## Screenshot: Prompt Template for a Helpful Assistant
### Overview
The image displays a structured prompt template designed to guide an AI assistant in answering user queries. It includes labeled sections for defining the assistant's role, goals, evidence context, optional draft answers, user questions, and response formatting requirements.
### Components/Axes
- **Labels**:
- `---Role---`
- `---Goal---`
- `---Evidence Context---`
- `---Draft Answer (optional)---`
- `---Question---`
- `---Answer Format---`
- **Text Content**:
- **Role**: "You are a helpful assistant answering the user's question."

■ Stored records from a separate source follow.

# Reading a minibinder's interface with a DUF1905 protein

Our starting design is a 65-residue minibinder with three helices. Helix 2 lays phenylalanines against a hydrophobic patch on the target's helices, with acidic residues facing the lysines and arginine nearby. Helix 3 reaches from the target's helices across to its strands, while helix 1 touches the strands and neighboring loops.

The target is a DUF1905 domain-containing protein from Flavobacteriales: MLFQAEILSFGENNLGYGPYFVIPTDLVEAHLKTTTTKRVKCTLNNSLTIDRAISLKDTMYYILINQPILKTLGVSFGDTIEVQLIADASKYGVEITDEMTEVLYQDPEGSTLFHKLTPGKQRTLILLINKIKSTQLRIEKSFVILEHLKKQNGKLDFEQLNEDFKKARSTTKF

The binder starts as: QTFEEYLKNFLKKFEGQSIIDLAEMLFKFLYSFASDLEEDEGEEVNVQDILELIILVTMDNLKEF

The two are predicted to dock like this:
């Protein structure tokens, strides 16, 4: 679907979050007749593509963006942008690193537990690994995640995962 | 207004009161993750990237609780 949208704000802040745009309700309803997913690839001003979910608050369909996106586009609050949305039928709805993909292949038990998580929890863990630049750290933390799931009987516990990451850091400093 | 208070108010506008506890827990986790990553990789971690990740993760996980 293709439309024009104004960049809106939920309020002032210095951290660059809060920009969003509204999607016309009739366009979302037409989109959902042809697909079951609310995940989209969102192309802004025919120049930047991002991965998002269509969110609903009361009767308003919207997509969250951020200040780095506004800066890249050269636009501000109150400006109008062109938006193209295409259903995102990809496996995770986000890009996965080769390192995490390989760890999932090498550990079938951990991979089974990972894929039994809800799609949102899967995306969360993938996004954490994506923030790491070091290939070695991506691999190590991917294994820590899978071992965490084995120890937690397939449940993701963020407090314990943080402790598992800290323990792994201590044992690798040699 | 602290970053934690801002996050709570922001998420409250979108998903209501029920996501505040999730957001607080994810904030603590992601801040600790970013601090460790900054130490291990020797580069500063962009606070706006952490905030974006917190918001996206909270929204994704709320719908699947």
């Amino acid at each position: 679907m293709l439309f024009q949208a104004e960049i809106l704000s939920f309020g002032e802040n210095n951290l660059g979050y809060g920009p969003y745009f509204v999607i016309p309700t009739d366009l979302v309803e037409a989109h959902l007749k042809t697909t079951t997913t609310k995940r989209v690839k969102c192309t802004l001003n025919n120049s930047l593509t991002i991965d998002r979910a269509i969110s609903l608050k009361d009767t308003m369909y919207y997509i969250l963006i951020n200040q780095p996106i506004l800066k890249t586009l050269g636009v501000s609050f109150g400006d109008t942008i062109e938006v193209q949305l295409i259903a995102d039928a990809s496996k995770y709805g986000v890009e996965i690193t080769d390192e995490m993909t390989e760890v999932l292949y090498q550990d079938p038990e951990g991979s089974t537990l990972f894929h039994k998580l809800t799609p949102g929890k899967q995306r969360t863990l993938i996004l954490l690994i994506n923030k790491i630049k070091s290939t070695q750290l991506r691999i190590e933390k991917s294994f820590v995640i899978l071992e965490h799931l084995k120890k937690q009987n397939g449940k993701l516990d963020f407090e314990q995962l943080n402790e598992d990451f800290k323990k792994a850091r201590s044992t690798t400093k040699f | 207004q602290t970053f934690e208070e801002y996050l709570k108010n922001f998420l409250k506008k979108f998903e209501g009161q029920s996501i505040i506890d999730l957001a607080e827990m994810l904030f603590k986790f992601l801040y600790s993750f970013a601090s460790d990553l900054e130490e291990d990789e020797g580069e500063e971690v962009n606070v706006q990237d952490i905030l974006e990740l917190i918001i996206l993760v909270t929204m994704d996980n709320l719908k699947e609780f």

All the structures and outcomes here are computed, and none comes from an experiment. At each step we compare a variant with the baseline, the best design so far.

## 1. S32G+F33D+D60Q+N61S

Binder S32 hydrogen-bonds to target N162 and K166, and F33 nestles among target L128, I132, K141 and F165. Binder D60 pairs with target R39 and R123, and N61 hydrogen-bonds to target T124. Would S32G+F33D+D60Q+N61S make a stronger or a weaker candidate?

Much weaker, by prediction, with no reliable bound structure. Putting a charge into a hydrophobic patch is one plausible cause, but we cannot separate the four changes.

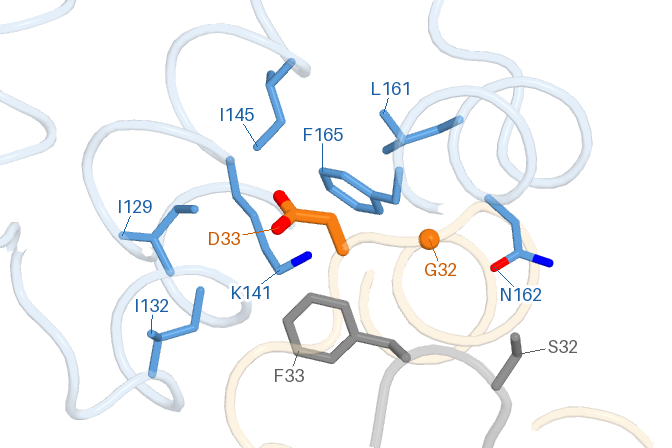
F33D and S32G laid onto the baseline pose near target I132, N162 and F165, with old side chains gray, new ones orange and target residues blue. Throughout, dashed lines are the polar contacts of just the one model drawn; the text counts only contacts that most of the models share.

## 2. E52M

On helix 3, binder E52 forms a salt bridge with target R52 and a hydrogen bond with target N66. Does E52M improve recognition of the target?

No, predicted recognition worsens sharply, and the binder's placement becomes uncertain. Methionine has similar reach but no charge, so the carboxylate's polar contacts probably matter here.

- **Goal**: "Answer the question using the provided evidence context. A draft answer may be provided; use it only if it is supported by the evidence."

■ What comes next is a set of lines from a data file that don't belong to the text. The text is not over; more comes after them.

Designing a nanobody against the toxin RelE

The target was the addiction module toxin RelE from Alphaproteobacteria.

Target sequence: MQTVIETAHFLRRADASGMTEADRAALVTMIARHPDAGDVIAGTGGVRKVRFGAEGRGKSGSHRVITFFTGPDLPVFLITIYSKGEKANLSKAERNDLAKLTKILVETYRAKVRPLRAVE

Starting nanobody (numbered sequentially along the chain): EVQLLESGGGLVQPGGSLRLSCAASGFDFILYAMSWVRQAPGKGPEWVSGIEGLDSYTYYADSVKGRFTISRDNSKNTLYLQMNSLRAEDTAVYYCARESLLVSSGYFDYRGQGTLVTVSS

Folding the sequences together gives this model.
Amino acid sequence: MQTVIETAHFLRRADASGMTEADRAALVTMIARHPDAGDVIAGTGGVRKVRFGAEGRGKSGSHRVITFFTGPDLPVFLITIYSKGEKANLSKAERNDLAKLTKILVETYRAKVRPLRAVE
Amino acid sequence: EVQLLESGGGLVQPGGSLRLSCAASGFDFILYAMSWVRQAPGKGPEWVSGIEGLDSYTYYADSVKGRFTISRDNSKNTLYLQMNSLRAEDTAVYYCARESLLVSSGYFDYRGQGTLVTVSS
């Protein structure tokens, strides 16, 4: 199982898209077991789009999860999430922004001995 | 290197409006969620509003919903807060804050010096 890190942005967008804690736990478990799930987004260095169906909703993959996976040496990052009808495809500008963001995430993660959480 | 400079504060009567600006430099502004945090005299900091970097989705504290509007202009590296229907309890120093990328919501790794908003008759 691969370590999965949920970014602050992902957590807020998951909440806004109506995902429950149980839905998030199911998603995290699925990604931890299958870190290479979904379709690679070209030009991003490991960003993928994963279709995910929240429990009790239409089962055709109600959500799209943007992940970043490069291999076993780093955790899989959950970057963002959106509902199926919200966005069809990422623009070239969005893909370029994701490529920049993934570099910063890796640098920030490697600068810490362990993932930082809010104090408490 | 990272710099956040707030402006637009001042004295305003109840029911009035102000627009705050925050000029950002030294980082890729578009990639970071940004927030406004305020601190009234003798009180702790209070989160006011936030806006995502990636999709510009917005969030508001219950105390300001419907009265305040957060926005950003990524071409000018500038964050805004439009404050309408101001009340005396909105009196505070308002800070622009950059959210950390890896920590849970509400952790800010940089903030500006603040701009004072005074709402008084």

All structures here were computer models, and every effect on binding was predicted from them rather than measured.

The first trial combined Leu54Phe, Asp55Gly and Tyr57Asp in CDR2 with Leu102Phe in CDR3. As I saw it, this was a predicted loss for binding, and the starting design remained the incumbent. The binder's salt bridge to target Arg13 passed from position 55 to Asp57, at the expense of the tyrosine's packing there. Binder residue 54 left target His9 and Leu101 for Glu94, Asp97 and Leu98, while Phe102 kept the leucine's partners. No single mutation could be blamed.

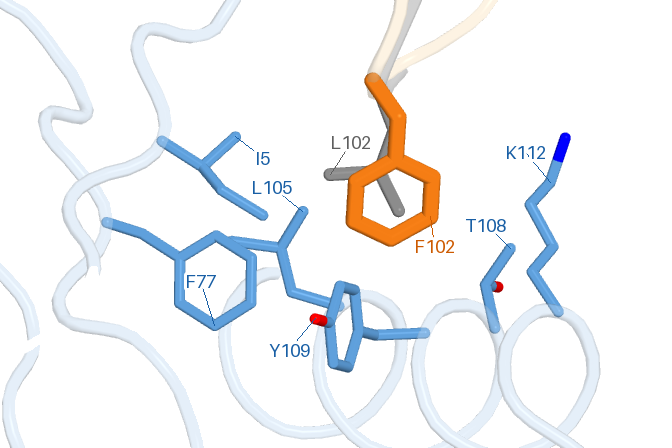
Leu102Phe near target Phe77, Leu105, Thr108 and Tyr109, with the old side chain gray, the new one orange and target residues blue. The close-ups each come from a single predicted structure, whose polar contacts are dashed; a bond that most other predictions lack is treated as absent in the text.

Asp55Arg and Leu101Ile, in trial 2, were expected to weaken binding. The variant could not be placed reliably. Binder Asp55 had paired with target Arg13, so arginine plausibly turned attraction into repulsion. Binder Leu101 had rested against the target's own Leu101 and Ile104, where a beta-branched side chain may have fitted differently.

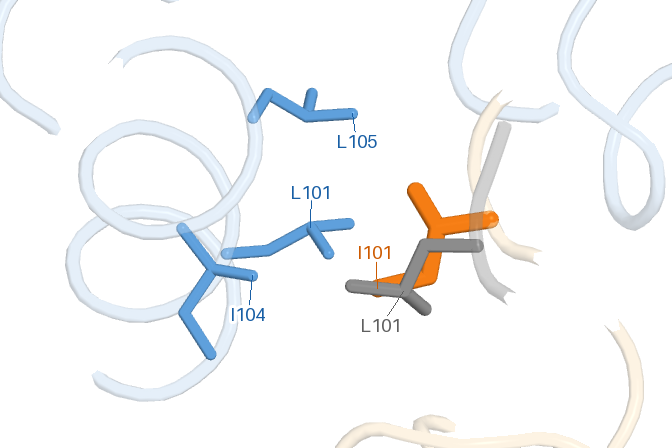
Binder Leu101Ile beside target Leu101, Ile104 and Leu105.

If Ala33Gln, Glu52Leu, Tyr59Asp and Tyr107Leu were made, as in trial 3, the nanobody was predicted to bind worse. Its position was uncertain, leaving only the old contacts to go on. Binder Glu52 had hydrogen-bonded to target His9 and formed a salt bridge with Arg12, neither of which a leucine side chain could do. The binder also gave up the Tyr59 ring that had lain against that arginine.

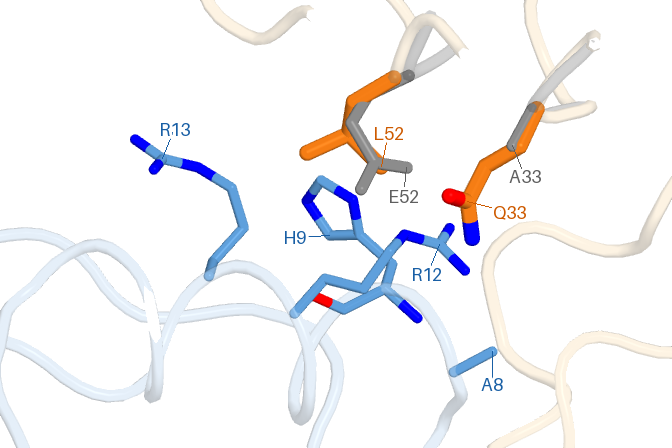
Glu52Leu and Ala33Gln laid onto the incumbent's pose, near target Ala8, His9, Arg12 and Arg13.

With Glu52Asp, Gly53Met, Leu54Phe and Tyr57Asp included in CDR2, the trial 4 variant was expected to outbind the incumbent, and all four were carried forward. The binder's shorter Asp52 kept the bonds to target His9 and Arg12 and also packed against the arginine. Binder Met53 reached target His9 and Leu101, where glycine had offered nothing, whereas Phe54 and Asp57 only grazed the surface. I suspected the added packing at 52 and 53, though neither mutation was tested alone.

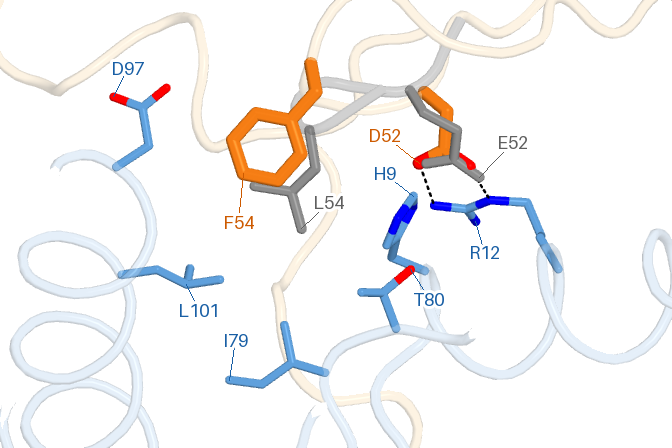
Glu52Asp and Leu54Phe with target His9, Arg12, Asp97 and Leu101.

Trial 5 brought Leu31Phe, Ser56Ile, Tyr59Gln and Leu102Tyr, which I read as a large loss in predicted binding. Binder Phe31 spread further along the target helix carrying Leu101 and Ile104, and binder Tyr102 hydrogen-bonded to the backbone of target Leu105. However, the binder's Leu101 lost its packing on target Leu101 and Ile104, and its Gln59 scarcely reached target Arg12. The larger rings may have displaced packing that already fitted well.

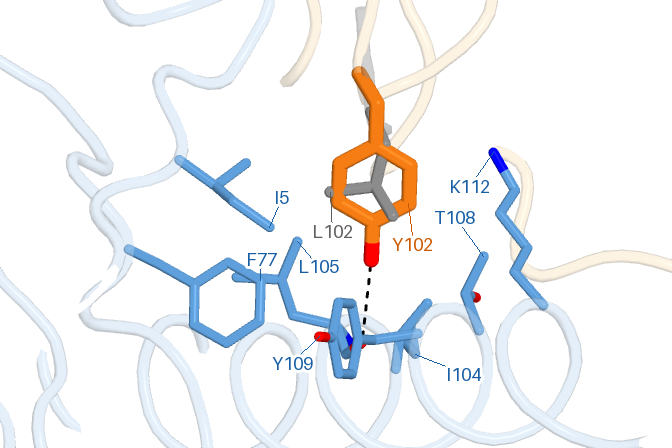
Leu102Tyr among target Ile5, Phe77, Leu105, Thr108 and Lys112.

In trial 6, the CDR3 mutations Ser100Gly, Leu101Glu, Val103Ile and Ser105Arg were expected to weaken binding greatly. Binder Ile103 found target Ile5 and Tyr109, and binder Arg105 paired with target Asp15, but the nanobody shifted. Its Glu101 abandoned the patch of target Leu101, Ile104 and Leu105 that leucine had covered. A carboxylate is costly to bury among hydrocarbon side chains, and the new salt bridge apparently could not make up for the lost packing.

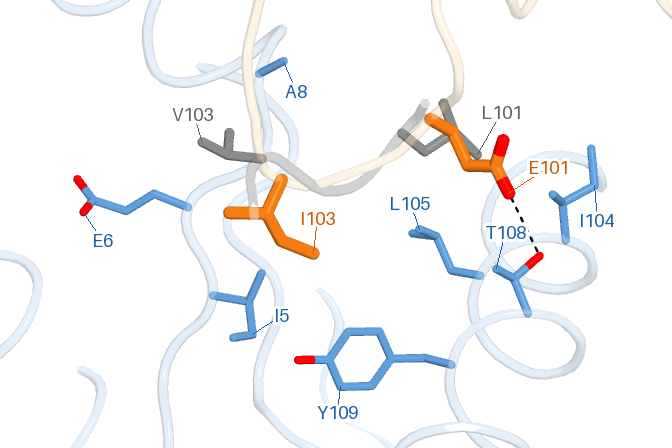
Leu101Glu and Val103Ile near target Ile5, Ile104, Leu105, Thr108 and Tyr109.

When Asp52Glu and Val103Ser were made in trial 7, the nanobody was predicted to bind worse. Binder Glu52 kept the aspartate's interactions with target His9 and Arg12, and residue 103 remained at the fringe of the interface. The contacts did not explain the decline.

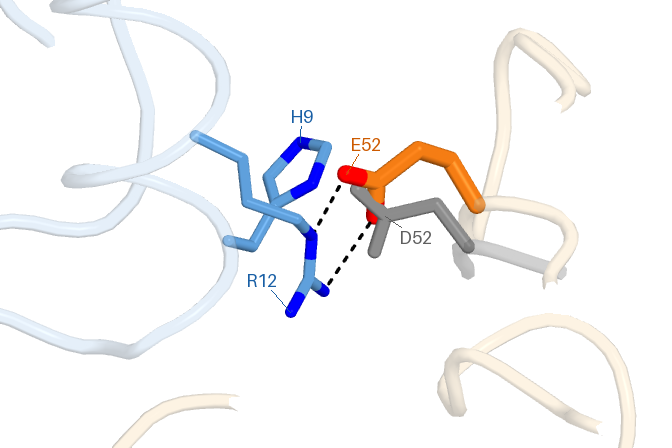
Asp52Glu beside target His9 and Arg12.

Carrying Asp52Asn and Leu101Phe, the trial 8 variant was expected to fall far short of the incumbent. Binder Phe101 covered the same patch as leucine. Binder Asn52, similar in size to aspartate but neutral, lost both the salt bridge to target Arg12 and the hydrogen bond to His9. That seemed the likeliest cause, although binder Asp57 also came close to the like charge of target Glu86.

- **Evidence Context**: Placeholder `{report_context}` (no specific content provided).
- **Draft Answer**: Placeholder `{draft_answer}` (marked as optional).
- **Question**: Placeholder `{query}` (no specific query provided).
- **Answer Format**: "Concise, direct, and neutral."
### Detailed Analysis
- **Role and Goal**: Explicitly define the assistant's purpose and constraints (evidence-based responses, optional draft usage).
- **Evidence Context**: A variable placeholder for contextual data (e.g., reports, documents).
- **Draft Answer**: Optional input to guide the assistant, but responses must align with evidence.
- **Question**: User-provided query to be addressed.
- **Answer Format**: Emphasizes brevity, clarity, and neutrality in responses.
### Key Observations
- The template enforces a strict workflow: evidence → draft (optional) → final answer.
- Placeholders (`{report_context}`, `{draft_answer}`, `{query}`) indicate customizable inputs.
- No numerical data, charts, or diagrams are present; the focus is on textual structure.
### Interpretation
This template ensures the assistant prioritizes accuracy by grounding responses in provided evidence. The optional draft answer acts as a hint but does not override evidence-based reasoning. The emphasis on neutrality and conciseness suggests the template is designed for factual, unbiased information retrieval. The absence of specific data implies this is a generic framework adaptable to various domains (e.g., legal, technical, or general knowledge queries).